Items from a dataset:
──────────────────────────────

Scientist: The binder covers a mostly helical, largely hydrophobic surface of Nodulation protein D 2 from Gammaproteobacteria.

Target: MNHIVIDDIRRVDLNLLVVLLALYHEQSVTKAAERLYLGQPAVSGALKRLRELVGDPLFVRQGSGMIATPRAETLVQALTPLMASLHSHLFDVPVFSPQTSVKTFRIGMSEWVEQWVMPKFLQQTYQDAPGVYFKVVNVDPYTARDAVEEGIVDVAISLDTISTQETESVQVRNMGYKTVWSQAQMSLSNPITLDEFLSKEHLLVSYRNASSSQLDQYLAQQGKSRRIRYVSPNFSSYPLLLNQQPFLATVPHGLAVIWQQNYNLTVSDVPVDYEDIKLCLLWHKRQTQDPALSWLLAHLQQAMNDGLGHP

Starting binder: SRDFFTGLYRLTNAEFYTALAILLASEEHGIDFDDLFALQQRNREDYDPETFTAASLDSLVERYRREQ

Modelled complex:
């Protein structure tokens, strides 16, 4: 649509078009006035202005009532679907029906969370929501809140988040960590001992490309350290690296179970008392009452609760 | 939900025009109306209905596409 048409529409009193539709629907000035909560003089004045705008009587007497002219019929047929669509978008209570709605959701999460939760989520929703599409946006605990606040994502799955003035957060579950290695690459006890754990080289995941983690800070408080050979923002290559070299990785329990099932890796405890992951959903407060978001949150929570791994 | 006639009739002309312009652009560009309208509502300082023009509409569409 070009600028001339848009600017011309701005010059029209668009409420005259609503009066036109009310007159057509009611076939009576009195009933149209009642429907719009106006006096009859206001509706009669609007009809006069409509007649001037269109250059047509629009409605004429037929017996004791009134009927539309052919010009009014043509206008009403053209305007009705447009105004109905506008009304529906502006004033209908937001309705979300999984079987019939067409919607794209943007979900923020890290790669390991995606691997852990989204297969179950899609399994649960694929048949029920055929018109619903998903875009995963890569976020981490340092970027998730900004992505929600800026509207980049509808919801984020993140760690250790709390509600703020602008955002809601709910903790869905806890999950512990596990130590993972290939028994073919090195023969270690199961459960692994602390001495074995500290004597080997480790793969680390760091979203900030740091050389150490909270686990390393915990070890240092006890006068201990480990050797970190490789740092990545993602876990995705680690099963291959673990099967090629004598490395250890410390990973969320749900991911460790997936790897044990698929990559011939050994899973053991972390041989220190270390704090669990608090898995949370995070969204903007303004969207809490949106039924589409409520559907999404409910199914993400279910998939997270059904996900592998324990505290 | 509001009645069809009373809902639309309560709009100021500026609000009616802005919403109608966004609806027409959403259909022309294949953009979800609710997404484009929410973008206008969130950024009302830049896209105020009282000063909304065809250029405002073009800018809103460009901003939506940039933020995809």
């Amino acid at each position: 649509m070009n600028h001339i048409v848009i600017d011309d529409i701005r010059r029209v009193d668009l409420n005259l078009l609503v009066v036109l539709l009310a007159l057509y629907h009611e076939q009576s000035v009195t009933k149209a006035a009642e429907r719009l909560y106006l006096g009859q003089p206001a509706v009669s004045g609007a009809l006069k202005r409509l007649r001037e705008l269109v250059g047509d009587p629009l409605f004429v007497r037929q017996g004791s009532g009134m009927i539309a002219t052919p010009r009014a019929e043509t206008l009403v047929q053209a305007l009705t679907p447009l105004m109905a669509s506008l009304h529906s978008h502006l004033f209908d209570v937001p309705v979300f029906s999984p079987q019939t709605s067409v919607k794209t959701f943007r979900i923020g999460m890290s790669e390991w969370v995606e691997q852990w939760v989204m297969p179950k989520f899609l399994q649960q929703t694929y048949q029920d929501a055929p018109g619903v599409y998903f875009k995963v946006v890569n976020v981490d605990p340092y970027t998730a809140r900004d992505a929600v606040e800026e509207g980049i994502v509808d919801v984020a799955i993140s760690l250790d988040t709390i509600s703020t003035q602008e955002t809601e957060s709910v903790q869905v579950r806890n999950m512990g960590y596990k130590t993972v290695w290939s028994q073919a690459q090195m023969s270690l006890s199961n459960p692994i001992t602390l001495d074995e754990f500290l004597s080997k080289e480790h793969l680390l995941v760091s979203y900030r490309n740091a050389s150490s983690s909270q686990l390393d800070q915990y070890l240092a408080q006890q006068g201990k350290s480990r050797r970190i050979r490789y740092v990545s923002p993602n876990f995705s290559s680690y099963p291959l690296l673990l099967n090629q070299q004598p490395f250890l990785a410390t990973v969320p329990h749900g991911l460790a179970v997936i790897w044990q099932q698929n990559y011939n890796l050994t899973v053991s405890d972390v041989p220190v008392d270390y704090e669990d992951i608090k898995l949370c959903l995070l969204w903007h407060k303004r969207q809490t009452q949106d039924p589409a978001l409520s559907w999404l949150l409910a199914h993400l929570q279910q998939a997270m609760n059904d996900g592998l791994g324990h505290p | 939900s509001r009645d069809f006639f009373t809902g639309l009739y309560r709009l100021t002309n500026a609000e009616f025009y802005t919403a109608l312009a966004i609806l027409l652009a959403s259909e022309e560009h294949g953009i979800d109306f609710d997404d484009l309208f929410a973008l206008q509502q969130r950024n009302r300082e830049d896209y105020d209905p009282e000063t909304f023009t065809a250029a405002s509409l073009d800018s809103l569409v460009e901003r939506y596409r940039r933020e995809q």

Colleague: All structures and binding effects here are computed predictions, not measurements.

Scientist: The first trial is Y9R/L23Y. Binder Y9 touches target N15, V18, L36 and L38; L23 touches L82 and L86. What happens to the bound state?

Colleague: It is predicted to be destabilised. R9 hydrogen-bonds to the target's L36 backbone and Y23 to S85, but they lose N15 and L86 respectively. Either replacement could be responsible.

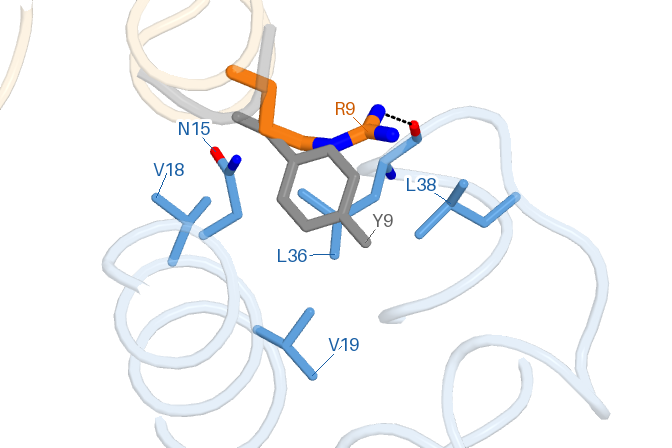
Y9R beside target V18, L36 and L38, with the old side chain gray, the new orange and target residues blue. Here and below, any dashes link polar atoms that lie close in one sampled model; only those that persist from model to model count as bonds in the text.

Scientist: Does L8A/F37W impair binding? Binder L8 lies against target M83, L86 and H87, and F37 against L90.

──────────────────────────────

Assignment: The number of lines in the data that contain the word "Scientist" is all that should be stated.

Task answer: 3